Un peu de bon sens dans un paysage  saturé de macronisme ?

Il y a une semaine, Laurent Wauquiez était l'invité de l'Emission politique sur France 2. Le moins que l'on puisse dire, c'est que les journalistes n'ont eu, ni avant, ni après, aucune intention de le ménager. Avant la fin de la première minute, dès l'allusion mordante de Léa Salamé à la fin peu glorieuse du héros de la série House of Cards, l’homme politique Underwood, incarné par Kevin Spacey, qu'il dit admirer, le ton est donné. Et sitôt l'émission achevée, la presse fait tourner en boucle le jugement du PAF : la plus mauvaise audience de l'émission. Circulez, il n'y a rien à voir.

Mais pour être juste, il faut voir d'où il arrive. A titre personnel, un passé assez inconsistant, derrière lui, un parti en miettes, un discours des Républicains inaudible, et pour couronner le tout l'omniprésence macronienne.

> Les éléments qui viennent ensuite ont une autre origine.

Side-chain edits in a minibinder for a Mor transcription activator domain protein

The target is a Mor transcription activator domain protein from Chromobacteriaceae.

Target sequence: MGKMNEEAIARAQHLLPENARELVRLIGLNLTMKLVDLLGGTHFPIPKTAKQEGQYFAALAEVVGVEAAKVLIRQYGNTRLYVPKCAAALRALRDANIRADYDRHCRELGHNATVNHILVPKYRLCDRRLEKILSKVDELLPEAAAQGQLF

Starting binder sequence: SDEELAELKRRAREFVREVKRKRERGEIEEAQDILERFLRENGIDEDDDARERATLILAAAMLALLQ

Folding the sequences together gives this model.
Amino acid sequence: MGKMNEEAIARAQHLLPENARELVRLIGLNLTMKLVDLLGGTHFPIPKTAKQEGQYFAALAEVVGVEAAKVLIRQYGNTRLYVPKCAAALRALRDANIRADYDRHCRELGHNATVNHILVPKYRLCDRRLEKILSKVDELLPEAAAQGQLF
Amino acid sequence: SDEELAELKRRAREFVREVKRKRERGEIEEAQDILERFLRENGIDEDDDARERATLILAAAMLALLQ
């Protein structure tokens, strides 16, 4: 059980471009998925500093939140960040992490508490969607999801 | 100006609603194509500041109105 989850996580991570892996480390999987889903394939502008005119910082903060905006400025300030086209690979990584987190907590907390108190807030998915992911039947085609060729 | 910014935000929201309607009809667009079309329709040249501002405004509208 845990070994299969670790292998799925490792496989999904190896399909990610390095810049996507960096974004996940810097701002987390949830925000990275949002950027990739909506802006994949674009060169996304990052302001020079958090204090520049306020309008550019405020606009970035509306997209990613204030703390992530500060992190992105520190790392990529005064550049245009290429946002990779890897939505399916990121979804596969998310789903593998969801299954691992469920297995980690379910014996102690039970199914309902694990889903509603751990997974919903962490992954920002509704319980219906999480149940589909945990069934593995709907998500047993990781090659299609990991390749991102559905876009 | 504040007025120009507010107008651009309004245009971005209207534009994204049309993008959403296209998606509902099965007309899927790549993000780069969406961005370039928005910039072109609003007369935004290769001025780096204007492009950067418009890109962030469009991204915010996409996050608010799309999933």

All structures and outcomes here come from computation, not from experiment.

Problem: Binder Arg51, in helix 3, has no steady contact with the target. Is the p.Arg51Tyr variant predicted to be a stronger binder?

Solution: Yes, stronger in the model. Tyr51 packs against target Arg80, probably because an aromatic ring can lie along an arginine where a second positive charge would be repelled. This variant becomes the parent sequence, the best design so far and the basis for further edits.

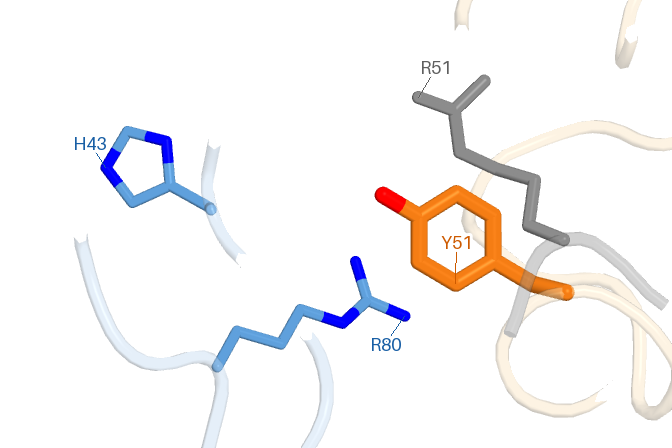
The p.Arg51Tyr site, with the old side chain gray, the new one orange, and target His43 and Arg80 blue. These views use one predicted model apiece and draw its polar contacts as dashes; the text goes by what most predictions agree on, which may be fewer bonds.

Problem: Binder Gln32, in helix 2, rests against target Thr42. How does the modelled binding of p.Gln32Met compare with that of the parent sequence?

Mauvaise audience, mais pour ceux qui l'ont écouté, il a convaincu, alors qu'il partait de loin. Et l'on se dit, à l'entendre, après la déferlante d'anti-élitisme des derniers mois, vomie par les militants d'En marche, que le discours d'un homme qui sait réfléchir, et plutôt bien formé, ce n'est pas si désagréable.

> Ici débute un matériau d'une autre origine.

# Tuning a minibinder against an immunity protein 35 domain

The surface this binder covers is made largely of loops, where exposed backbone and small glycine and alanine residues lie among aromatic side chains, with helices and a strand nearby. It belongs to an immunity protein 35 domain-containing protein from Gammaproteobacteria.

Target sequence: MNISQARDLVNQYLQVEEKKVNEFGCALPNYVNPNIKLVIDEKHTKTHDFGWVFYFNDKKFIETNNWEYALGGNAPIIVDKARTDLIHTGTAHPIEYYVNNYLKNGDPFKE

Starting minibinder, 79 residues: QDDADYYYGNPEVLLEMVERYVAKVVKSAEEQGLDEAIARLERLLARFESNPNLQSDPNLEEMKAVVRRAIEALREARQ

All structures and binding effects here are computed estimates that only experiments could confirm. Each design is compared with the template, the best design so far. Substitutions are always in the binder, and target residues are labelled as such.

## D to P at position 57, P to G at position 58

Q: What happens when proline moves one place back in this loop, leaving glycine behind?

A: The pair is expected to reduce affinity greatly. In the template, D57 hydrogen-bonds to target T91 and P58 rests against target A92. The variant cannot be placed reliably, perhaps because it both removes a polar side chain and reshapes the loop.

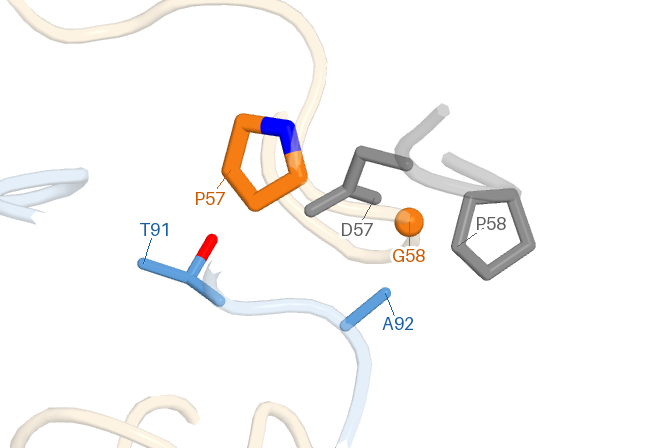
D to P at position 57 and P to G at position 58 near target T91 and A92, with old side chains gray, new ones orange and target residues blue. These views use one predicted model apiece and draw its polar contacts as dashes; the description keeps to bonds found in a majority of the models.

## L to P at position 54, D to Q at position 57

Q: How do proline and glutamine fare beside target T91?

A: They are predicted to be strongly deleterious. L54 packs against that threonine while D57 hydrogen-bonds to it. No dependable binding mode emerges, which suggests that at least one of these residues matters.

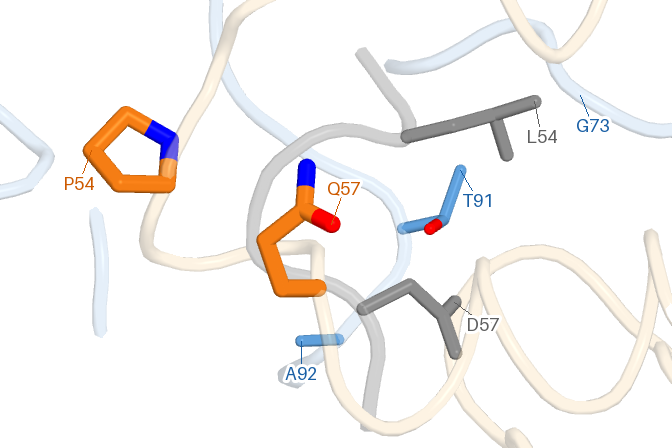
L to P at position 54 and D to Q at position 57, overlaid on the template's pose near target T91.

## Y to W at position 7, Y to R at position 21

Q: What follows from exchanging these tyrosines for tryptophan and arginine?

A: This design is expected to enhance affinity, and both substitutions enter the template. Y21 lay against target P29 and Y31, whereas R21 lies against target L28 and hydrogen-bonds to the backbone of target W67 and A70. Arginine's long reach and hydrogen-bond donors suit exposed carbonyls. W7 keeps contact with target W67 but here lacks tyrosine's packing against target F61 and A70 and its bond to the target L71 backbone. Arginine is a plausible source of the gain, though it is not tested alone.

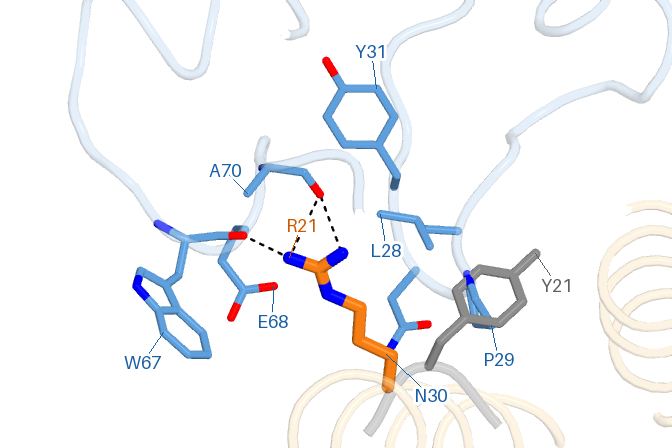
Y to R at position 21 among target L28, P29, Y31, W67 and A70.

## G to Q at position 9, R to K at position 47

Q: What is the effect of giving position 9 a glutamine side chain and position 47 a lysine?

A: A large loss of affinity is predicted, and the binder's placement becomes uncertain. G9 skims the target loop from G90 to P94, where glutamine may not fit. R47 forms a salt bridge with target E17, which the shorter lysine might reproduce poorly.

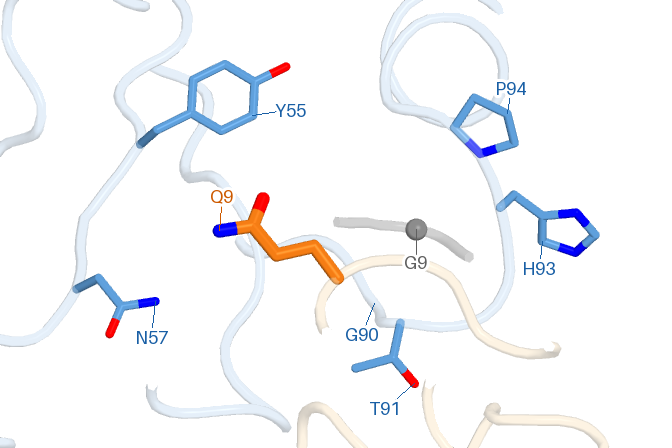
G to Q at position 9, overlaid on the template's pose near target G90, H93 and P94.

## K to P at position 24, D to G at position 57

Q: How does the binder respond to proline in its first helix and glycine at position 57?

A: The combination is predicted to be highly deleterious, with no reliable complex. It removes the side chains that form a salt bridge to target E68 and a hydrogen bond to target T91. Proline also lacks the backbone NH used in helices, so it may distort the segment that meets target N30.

Son face-à-face avec Alain Minc fut mémorable. Au conseiller des princes, qui vient lui rappeler le politiquement correct de ses jeunes années, il rétorque, avec de la facilité, mais surtout un agacement bien justifié, que seuls les imbéciles ne changent pas d'avis, et que le monde, lui, a changé.

Sur le sujet épineux de l'Islam, on lui avait trouvé la contradictrice parfaite, Houria Abdelouahed, psychanalyste franco-marocaine, et maître de conférences à l’université Paris VII, spécialiste du "féminin dans l'Islam", modèle d'intégration comme on n'en trouve que sur les plateaux de télévision. Au petit jeu de l'exégèse du Coran, il reconnaît ses torts, mais rappelle à ce "modèle" d'intégration sur mesure que jamais elle ne se risquerait à condamner l'intégrisme islamique.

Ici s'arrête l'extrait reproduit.